Studio album by Phoebe Snow
- Released: January 1976
- Recorded: A&R Recording, New York City
- Genre: Soft rock; jazz;
- Length: 40:24
- Label: Columbia
- Producer: Phil Ramone

Phoebe Snow chronology
| Phoebe Snow (1974) | Second Childhood (1976) | It Looks Like Snow (1976) |

= Second Childhood =

Second Childhood is the second album by the singer and songwriter Phoebe Snow, released in 1976. Second Childhood was certified gold by the RIAA on July 9, 1976.

==Reception==

In a retrospective review for AllMusic, critic William Ruhlmann called the album "a classy job on which Snow contributed seven originals and displayed her versatility on covers ranging from Motown to Gershwin." Robert Christgau wrote of the album: "I'm pleased to report that her trademark melismatic quaver hasn't degenerated into a gimmick, and I acknowledge that this is a good record of its type.
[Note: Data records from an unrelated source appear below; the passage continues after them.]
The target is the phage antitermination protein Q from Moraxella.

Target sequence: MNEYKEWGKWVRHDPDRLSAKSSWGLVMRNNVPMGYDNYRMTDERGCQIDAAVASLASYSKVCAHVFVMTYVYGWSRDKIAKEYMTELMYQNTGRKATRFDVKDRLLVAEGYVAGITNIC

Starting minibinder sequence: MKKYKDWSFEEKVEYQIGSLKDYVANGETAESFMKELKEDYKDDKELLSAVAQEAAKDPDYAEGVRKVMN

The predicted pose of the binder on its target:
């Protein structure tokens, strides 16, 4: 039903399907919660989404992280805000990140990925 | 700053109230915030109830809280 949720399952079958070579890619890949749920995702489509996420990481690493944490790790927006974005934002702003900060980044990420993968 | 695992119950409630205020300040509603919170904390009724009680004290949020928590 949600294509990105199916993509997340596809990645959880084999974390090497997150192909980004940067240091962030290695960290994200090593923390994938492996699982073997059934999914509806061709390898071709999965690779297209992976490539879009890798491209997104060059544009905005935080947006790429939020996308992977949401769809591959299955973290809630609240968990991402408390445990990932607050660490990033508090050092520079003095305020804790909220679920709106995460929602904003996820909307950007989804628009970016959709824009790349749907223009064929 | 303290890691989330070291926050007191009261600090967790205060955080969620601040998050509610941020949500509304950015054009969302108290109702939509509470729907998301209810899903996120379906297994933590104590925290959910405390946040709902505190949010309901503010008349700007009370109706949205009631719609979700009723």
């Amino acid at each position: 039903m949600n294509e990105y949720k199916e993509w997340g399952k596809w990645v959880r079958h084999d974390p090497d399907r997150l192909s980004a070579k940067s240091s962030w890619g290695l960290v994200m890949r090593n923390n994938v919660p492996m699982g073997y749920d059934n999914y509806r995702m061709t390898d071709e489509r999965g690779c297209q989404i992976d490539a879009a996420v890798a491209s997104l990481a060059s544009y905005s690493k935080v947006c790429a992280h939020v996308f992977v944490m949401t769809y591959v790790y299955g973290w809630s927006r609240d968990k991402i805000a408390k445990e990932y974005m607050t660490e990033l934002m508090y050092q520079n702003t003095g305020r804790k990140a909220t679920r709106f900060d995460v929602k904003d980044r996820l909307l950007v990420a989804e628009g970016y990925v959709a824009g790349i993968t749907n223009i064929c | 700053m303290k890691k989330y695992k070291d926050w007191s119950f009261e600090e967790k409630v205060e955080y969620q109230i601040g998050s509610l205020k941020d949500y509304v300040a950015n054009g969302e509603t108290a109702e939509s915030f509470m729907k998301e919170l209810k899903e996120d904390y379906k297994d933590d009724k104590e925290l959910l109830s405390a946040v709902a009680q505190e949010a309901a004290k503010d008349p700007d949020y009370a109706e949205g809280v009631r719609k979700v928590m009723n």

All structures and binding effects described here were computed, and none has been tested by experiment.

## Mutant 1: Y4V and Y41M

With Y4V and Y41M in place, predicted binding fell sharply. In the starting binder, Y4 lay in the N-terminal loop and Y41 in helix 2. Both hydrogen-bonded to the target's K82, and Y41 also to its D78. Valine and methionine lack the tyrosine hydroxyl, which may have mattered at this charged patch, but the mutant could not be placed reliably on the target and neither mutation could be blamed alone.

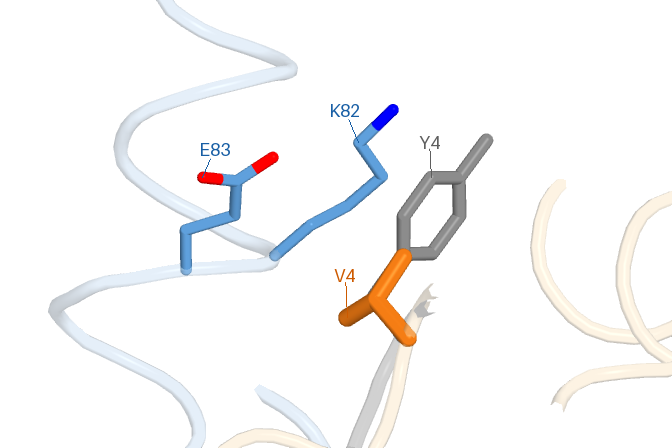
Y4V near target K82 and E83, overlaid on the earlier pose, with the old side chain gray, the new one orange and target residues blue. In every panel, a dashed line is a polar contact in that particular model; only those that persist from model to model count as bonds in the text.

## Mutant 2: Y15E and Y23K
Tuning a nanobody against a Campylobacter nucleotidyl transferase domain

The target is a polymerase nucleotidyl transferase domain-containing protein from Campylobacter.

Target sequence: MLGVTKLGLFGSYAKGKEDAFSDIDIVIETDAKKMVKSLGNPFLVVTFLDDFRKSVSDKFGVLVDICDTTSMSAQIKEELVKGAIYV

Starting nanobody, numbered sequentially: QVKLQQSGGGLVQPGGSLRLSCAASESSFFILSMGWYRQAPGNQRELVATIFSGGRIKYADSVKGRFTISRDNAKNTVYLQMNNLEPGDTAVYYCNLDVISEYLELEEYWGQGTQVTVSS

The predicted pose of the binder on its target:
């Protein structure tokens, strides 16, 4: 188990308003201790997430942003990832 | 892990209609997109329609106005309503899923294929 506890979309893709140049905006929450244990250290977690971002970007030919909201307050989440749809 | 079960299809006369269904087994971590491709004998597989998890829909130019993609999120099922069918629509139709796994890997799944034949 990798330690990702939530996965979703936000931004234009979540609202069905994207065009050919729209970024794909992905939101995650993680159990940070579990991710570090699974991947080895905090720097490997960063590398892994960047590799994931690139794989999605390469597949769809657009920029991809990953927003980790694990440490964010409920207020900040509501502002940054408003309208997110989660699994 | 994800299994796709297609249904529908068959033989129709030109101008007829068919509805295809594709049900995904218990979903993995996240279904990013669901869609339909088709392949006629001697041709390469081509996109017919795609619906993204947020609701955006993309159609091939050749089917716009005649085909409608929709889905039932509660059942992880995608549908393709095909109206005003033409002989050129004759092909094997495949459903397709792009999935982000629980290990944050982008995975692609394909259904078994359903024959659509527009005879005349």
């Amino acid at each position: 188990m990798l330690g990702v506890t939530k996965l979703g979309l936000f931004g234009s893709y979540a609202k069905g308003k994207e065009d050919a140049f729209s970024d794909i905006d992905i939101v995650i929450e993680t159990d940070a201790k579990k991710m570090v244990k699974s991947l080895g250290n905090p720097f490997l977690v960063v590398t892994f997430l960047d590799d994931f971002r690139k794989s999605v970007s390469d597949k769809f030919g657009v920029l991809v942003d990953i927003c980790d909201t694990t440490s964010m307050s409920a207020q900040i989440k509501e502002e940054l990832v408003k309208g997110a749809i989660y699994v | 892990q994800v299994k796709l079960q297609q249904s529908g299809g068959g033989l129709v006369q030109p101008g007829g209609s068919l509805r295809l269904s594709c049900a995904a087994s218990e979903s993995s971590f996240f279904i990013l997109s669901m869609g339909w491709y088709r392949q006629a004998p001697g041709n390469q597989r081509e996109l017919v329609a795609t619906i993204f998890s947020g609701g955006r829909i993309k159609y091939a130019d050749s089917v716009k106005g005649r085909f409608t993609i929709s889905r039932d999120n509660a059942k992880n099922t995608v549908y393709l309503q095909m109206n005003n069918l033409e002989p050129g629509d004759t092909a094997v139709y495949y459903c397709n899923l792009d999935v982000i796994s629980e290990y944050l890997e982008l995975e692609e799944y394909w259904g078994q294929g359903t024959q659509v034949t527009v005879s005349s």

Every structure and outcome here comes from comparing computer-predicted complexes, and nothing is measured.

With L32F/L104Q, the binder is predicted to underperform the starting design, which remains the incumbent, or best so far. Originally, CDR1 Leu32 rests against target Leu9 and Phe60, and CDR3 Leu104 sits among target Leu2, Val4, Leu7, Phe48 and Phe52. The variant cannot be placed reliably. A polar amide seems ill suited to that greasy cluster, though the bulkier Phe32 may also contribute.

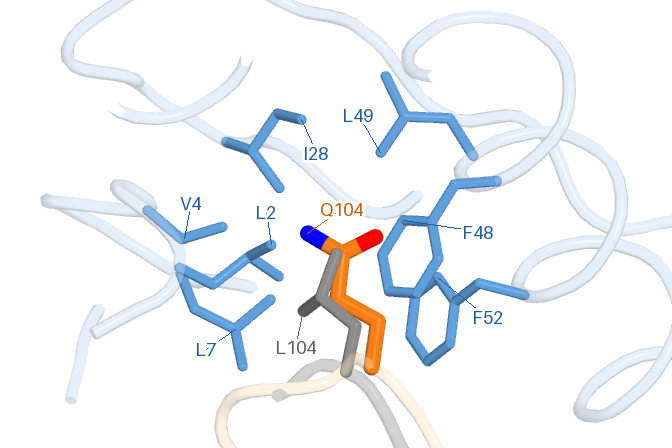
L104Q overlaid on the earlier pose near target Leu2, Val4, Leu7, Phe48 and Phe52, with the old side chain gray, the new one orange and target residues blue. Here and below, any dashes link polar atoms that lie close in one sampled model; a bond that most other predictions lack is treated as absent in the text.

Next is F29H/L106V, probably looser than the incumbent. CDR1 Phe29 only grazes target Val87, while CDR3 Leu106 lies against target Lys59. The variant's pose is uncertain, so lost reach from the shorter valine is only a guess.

I just have my doubts about how good a jazz-folk mood-music record can be."

Professional ratings
Review scores
| Source | Rating |
| AllMusic | Star |
| Christgau's Record Guide | B |
| The Rolling Stone Album Guide | Star Half star |

==Track listing==
All songs by Phoebe Snow, except where noted

1. "Two Fisted Love" - 4:03
2. "Cash In" - 5:44
3. "Inspired Insanity" - 3:56
4. "No Regrets" (Harry Tobias, Roy Ingraham) - 2:58
5. "Sweet Disposition" - 4:04
6. "All Over" - 3:29
7. "Isn't It a Shame" - 3:56
8. "Going Down for the Third Time" (Holland–Dozier–Holland) - 2:33
9. "Pre-Dawn Imagination" - 3:28
10. "There's a Boat Dat's Leavin' Soon for New York" (George Gershwin, Ira Gershwin, DuBose Heyward) - 5:27

== Personnel ==
- Phoebe Snow – lead vocals, backing vocals (1, 2, 5, 6, 8), acoustic guitar (1–3, 7)
- Ken Ascher – electric piano (1)
- Ken Bichel – synthesizers (1)
- Richard Tee – electric piano (2, 5), acoustic piano (8), organ (8)
- Don Grolnick – electric piano (4, 6, 10), acoustic piano (9)
- Hugh McCracken – acoustic guitar (1), electric guitar (2, 5, 8)
- John Tropea – electric guitar (1, 8)
- Stuart Scharf – acoustic guitar (7)
- Tony Levin – bass guitar (1, 2, 8)
- Will Lee – bass guitar (4, 6, 9, 10)
- Gordon Edwards – bass guitar (5)
- Ron Carter – double bass (3)
- Richard Davis – double bass (7)
- Steve Gadd – drums (1, 2)
- Jimmy Young – drums (4, 6)
- Grady Tate – drums (5, 8, 10)
- Ralph MacDonald – percussion (2, 3, 6, 7)
- David Sanborn – saxophone solo (1, 5)
- Jerome Richardson – flute solo (10)
- Patrick Williams – orchestration (2, 3, 6, 9, 10)
- Howard Johnson – tuba quintet arrangement (5)
- Phil Kearns – backing vocals (1, 5, 6, 8)
- The Jessy Dixon Singers – backing vocals (2)
- Phil Ramone – backing vocals (5)

== Production ==
- Producer – Phil Ramone
- Engineers – Glenn Berger and Phil Ramone
- Assistant Engineers – Vicky Fabry and David Smith
- Design – Ed Lee
- Photography – Frank Laffitte
- Handwriting – Robert Biro and Andy Engel

==Charts==

| Chart (1976) | Peak position |
|---|---|
| Australia (Kent Music Report) | 71 |
| United States (Pop Albums) | 13 |

==Certifications==

| Region | Certification | Certified units/sales |
| United States (RIAA) | Gold | 500,000^{^} |
^{^} Shipments figures based on certification alone.